-- Records for this exercise --

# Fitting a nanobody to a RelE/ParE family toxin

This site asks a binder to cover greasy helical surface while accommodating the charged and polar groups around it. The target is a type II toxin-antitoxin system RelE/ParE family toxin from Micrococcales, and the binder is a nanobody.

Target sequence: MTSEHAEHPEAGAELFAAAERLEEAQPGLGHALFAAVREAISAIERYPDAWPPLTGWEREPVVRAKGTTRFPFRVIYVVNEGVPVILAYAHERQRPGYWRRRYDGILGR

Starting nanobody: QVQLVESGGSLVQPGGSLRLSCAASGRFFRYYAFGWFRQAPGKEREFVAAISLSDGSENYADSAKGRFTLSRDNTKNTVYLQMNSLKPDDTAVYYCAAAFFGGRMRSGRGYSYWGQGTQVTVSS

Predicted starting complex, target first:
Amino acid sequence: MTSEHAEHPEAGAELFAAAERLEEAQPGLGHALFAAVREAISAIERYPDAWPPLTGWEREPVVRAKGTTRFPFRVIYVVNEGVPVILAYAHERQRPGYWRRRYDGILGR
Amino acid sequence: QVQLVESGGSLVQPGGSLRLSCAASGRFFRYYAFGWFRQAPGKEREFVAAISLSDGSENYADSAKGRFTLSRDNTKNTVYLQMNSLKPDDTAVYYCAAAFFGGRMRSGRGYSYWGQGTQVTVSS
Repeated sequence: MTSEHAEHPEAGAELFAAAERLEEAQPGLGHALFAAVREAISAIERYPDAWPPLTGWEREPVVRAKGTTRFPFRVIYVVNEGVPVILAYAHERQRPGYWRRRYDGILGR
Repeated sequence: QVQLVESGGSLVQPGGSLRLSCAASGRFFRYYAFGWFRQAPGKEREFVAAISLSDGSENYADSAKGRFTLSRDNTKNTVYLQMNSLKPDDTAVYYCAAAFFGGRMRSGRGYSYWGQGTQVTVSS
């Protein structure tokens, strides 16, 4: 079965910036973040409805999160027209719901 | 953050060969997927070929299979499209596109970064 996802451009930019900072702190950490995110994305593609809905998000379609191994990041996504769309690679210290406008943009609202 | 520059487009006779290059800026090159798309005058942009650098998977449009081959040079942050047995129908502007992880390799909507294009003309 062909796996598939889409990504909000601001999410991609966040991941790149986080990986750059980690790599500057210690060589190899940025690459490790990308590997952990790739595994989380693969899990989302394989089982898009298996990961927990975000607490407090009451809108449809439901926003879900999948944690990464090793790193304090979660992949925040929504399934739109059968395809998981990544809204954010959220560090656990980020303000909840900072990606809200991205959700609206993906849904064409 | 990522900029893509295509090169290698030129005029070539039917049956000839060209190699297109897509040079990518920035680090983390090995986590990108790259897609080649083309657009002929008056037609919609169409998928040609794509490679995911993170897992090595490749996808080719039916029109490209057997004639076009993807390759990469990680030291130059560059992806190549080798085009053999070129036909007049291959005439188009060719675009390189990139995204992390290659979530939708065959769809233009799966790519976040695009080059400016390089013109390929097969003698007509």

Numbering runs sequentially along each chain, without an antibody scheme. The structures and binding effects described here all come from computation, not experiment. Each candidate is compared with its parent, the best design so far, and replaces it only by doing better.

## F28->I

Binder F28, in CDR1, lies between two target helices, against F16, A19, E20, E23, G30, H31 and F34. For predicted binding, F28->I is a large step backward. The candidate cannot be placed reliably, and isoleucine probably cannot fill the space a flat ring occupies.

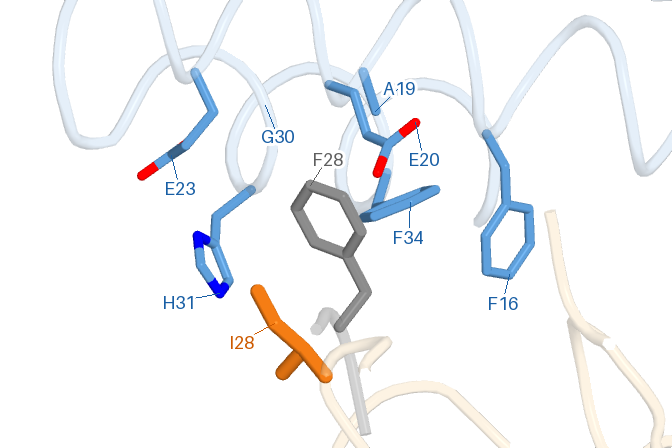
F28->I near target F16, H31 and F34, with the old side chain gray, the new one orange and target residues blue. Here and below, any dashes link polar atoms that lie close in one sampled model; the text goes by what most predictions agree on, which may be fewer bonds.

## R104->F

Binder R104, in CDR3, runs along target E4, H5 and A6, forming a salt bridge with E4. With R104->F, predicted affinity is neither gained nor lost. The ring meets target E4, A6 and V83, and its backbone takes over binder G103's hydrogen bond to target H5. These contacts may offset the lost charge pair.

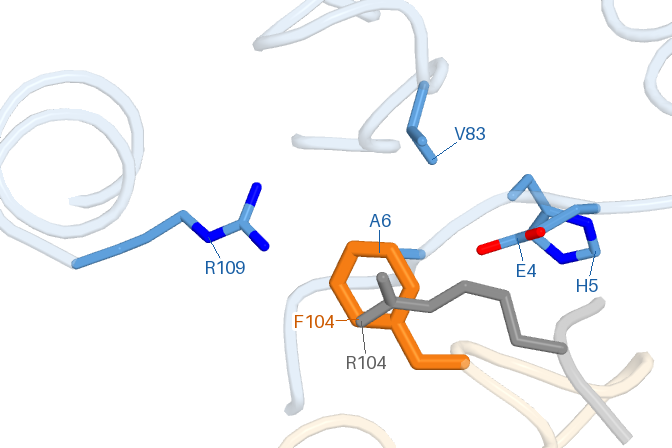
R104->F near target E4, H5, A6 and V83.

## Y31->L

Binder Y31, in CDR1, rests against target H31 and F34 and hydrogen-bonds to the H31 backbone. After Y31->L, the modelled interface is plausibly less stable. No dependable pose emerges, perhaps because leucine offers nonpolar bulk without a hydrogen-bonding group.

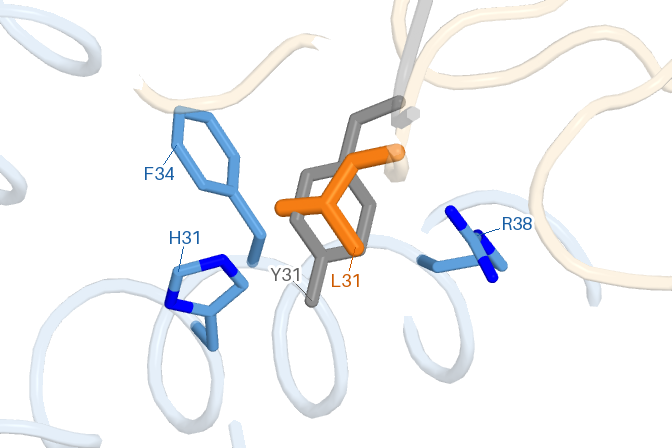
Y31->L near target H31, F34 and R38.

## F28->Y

-- What you should do --
Your answer must be an exact transcription of the records above, minus the pictures.

-- Response --
# Fitting a nanobody to a RelE/ParE family toxin

This site asks a binder to cover greasy helical surface while accommodating the charged and polar groups around it. The target is a type II toxin-antitoxin system RelE/ParE family toxin from Micrococcales, and the binder is a nanobody.

Target sequence: MTSEHAEHPEAGAELFAAAERLEEAQPGLGHALFAAVREAISAIERYPDAWPPLTGWEREPVVRAKGTTRFPFRVIYVVNEGVPVILAYAHERQRPGYWRRRYDGILGR

Starting nanobody: QVQLVESGGSLVQPGGSLRLSCAASGRFFRYYAFGWFRQAPGKEREFVAAISLSDGSENYADSAKGRFTLSRDNTKNTVYLQMNSLKPDDTAVYYCAAAFFGGRMRSGRGYSYWGQGTQVTVSS

Predicted starting complex, target first:
Amino acid sequence: MTSEHAEHPEAGAELFAAAERLEEAQPGLGHALFAAVREAISAIERYPDAWPPLTGWEREPVVRAKGTTRFPFRVIYVVNEGVPVILAYAHERQRPGYWRRRYDGILGR
Amino acid sequence: QVQLVESGGSLVQPGGSLRLSCAASGRFFRYYAFGWFRQAPGKEREFVAAISLSDGSENYADSAKGRFTLSRDNTKNTVYLQMNSLKPDDTAVYYCAAAFFGGRMRSGRGYSYWGQGTQVTVSS
Repeated sequence: MTSEHAEHPEAGAELFAAAERLEEAQPGLGHALFAAVREAISAIERYPDAWPPLTGWEREPVVRAKGTTRFPFRVIYVVNEGVPVILAYAHERQRPGYWRRRYDGILGR
Repeated sequence: QVQLVESGGSLVQPGGSLRLSCAASGRFFRYYAFGWFRQAPGKEREFVAAISLSDGSENYADSAKGRFTLSRDNTKNTVYLQMNSLKPDDTAVYYCAAAFFGGRMRSGRGYSYWGQGTQVTVSS
């Protein structure tokens, strides 16, 4: 079965910036973040409805999160027209719901 | 953050060969997927070929299979499209596109970064 996802451009930019900072702190950490995110994305593609809905998000379609191994990041996504769309690679210290406008943009609202 | 520059487009006779290059800026090159798309005058942009650098998977449009081959040079942050047995129908502007992880390799909507294009003309 062909796996598939889409990504909000601001999410991609966040991941790149986080990986750059980690790599500057210690060589190899940025690459490790990308590997952990790739595994989380693969899990989302394989089982898009298996990961927990975000607490407090009451809108449809439901926003879900999948944690990464090793790193304090979660992949925040929504399934739109059968395809998981990544809204954010959220560090656990980020303000909840900072990606809200991205959700609206993906849904064409 | 990522900029893509295509090169290698030129005029070539039917049956000839060209190699297109897509040079990518920035680090983390090995986590990108790259897609080649083309657009002929008056037609919609169409998928040609794509490679995911993170897992090595490749996808080719039916029109490209057997004639076009993807390759990469990680030291130059560059992806190549080798085009053999070129036909007049291959005439188009060719675009390189990139995204992390290659979530939708065959769809233009799966790519976040695009080059400016390089013109390929097969003698007509």

Numbering runs sequentially along each chain, without an antibody scheme. The structures and binding effects described here all come from computation, not experiment. Each candidate is compared with its parent, the best design so far, and replaces it only by doing better.

## F28->I

Binder F28, in CDR1, lies between two target helices, against F16, A19, E20, E23, G30, H31 and F34. For predicted binding, F28->I is a large step backward. The candidate cannot be placed reliably, and isoleucine probably cannot fill the space a flat ring occupies.

F28->I near target F16, H31 and F34, with the old side chain gray, the new one orange and target residues blue. Here and below, any dashes link polar atoms that lie close in one sampled model; the text goes by what most predictions agree on, which may be fewer bonds.

## R104->F

Binder R104, in CDR3, runs along target E4, H5 and A6, forming a salt bridge with E4. With R104->F, predicted affinity is neither gained nor lost. The ring meets target E4, A6 and V83, and its backbone takes over binder G103's hydrogen bond to target H5. These contacts may offset the lost charge pair.

R104->F near target E4, H5, A6 and V83.

## Y31->L

Binder Y31, in CDR1, rests against target H31 and F34 and hydrogen-bonds to the H31 backbone. After Y31->L, the modelled interface is plausibly less stable. No dependable pose emerges, perhaps because leucine offers nonpolar bulk without a hydrogen-bonding group.

Y31->L near target H31, F34 and R38.

## F28->Y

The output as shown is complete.